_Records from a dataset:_
□ □ □ □ □ □ □

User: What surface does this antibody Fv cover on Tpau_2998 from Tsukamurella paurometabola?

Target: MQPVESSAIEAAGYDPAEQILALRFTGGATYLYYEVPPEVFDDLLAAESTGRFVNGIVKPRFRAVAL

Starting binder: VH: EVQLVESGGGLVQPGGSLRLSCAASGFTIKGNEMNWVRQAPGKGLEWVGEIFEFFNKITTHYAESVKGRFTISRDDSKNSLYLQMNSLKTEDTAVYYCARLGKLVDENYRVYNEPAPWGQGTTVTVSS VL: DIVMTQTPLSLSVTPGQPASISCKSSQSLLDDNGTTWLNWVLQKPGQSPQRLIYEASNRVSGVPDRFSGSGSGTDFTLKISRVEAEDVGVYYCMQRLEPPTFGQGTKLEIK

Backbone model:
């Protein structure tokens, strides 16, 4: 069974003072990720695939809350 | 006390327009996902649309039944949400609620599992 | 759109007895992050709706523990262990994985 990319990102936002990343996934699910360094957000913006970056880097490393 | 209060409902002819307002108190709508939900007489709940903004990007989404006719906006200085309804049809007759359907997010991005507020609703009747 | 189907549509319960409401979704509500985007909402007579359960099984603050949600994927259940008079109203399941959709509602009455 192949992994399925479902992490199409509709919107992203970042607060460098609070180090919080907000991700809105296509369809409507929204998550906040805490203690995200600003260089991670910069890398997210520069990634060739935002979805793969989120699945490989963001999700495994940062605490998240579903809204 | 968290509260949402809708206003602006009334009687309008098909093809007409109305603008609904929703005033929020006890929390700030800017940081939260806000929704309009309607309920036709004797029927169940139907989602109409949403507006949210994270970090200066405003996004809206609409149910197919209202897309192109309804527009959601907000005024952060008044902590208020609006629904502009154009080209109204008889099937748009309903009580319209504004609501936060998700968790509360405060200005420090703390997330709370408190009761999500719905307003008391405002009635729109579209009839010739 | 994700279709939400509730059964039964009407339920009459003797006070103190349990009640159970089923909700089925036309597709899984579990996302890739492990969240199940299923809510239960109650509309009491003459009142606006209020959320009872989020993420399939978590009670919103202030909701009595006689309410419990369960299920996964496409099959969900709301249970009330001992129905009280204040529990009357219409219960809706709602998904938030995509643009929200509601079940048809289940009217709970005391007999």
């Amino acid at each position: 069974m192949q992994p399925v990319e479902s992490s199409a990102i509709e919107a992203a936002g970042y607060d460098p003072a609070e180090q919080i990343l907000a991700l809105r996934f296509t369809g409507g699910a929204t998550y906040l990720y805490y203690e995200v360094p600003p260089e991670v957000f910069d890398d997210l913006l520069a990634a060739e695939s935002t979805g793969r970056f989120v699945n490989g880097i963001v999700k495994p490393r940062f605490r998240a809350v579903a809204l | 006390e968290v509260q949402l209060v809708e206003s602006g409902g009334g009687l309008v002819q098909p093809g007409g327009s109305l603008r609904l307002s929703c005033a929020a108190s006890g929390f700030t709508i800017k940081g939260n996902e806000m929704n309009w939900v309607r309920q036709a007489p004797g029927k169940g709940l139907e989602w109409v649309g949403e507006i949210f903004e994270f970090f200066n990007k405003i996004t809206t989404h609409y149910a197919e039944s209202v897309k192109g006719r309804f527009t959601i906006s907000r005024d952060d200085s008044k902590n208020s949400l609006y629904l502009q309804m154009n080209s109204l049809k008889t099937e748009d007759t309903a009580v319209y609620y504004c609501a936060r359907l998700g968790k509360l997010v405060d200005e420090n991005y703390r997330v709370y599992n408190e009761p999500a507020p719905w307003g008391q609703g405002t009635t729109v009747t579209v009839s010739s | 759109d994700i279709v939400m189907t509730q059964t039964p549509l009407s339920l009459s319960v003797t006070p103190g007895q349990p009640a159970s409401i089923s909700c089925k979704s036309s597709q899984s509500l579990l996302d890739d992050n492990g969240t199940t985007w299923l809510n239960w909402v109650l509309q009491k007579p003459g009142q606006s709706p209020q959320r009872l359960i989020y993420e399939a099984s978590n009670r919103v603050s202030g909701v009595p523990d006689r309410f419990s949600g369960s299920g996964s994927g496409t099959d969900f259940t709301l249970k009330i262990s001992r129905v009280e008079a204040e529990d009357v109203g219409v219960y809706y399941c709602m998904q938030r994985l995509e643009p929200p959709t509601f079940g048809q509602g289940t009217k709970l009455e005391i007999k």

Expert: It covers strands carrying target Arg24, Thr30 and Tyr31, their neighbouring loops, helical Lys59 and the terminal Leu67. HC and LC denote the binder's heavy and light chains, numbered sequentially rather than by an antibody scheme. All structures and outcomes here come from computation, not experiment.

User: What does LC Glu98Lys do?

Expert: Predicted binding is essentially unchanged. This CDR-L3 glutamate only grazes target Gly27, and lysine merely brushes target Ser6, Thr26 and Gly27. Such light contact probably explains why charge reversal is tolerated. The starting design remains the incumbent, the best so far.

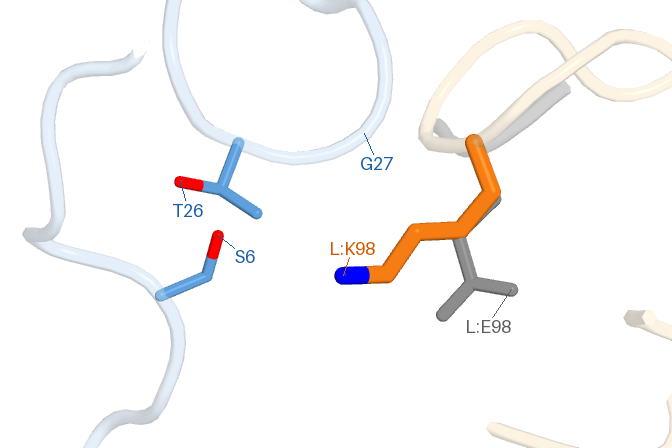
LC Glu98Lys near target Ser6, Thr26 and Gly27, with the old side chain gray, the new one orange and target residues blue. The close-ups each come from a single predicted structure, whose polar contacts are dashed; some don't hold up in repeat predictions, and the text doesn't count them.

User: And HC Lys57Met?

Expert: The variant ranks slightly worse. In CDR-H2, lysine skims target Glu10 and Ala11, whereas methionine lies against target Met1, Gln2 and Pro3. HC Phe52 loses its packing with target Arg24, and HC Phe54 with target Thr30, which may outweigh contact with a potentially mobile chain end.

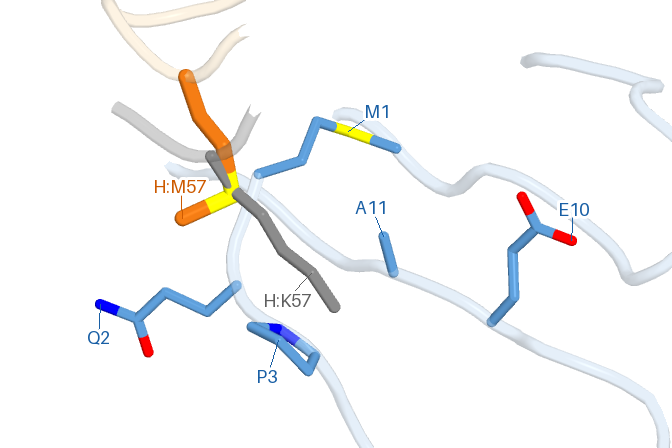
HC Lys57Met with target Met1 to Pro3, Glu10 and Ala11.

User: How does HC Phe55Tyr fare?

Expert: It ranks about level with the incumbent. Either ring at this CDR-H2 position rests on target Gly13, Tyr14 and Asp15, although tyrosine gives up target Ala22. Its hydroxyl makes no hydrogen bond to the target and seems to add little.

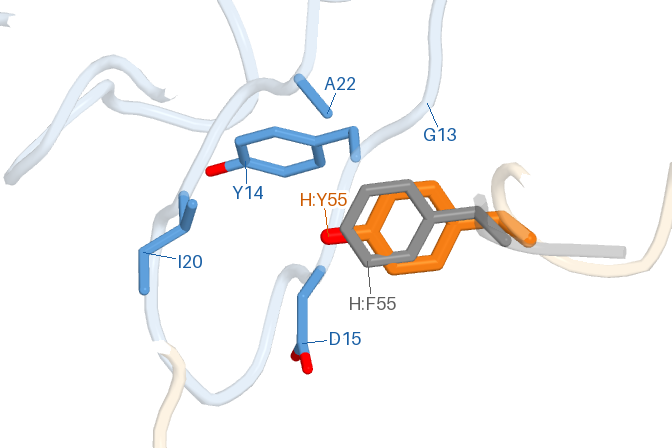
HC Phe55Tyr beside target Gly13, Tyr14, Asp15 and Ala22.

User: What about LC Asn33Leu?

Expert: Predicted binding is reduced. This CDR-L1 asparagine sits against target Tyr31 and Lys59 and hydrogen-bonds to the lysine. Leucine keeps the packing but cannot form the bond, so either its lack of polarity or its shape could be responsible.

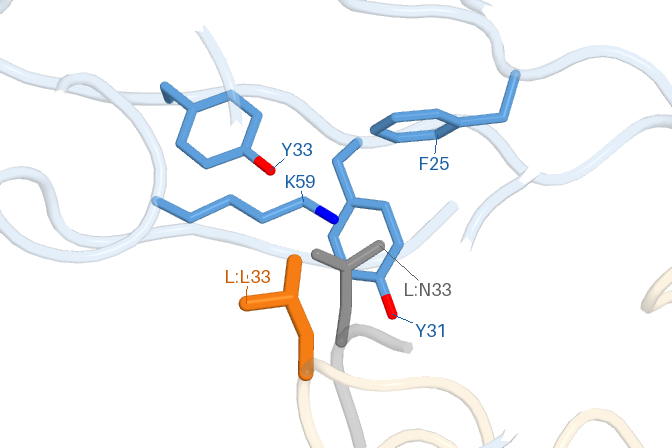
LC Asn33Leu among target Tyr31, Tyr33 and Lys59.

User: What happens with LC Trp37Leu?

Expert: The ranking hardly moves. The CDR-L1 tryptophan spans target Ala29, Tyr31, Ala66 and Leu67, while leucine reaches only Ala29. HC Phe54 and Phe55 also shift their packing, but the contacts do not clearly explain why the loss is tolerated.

□ □ □ □ □ □ □

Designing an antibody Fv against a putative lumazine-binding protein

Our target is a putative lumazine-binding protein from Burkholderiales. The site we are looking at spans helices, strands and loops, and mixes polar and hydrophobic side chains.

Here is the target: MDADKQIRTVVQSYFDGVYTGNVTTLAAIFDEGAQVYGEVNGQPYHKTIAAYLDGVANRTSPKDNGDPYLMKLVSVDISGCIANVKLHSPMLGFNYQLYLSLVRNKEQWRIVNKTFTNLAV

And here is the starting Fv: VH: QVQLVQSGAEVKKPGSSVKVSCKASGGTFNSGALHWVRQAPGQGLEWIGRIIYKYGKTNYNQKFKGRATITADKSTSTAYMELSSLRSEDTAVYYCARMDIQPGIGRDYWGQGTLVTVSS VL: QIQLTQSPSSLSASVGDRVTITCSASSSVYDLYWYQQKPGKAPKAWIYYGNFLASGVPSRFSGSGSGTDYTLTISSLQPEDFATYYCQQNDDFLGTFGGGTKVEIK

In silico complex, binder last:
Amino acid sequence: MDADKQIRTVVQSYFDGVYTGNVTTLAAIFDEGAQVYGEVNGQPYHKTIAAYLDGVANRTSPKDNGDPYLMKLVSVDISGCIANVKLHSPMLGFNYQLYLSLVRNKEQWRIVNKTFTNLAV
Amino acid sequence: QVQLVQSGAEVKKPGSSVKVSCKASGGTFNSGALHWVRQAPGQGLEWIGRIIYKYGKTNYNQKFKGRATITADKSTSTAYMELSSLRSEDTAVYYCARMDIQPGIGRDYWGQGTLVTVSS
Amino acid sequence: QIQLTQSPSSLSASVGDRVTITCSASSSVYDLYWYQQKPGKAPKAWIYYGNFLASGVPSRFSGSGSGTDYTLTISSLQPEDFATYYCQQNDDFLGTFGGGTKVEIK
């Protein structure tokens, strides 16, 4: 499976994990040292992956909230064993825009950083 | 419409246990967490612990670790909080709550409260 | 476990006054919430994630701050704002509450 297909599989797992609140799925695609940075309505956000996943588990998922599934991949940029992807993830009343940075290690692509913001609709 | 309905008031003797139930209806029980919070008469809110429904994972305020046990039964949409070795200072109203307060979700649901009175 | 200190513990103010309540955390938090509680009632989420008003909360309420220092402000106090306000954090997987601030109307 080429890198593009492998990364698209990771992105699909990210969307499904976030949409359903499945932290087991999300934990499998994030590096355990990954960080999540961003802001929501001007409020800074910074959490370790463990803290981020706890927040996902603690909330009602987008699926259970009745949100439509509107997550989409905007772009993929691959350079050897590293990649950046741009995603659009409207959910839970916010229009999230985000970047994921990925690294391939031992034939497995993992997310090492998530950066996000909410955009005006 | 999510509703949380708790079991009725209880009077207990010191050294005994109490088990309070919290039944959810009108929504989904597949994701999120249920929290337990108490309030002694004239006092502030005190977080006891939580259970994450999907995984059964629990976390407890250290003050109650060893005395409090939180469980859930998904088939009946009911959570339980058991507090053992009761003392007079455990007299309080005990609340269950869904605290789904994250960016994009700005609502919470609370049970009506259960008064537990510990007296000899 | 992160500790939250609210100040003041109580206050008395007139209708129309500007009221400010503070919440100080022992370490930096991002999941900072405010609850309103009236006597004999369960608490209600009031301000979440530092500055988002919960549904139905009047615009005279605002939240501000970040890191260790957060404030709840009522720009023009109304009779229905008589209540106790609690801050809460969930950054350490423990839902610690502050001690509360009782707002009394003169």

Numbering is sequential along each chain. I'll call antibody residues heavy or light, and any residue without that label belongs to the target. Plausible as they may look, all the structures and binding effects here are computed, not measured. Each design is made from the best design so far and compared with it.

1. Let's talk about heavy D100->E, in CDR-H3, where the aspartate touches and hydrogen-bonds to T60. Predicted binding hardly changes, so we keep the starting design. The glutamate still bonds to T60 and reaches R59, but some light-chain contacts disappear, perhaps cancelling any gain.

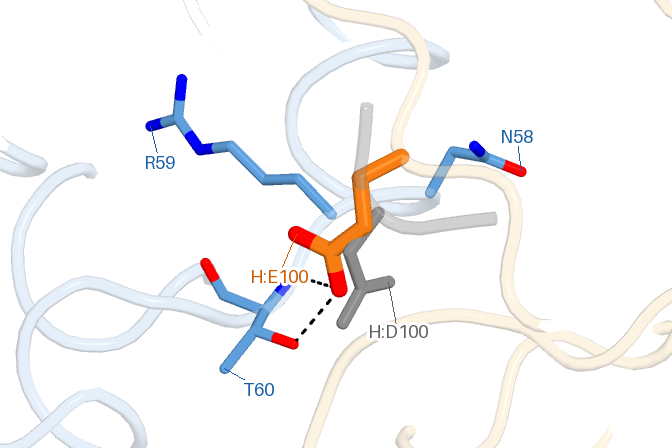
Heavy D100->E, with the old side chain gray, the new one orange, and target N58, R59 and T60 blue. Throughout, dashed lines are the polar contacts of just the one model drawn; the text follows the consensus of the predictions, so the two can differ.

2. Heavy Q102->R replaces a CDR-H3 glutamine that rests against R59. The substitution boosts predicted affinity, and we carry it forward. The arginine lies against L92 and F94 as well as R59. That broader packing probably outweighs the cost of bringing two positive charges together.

□ □ □ □ □ □ □

_Exercise aim:_
Track down all lines above with the string "gray" and copy them.

_Answer to this exercise:_
LC Glu98Lys near target Ser6, Thr26 and Gly27, with the old side chain gray, the new one orange and target residues blue. The close-ups each come from a single predicted structure, whose polar contacts are dashed; some don't hold up in repeat predictions, and the text doesn't count them.
Heavy D100->E, with the old side chain gray, the new one orange, and target N58, R59 and T60 blue. Throughout, dashed lines are the polar contacts of just the one model drawn; the text follows the consensus of the predictions, so the two can differ.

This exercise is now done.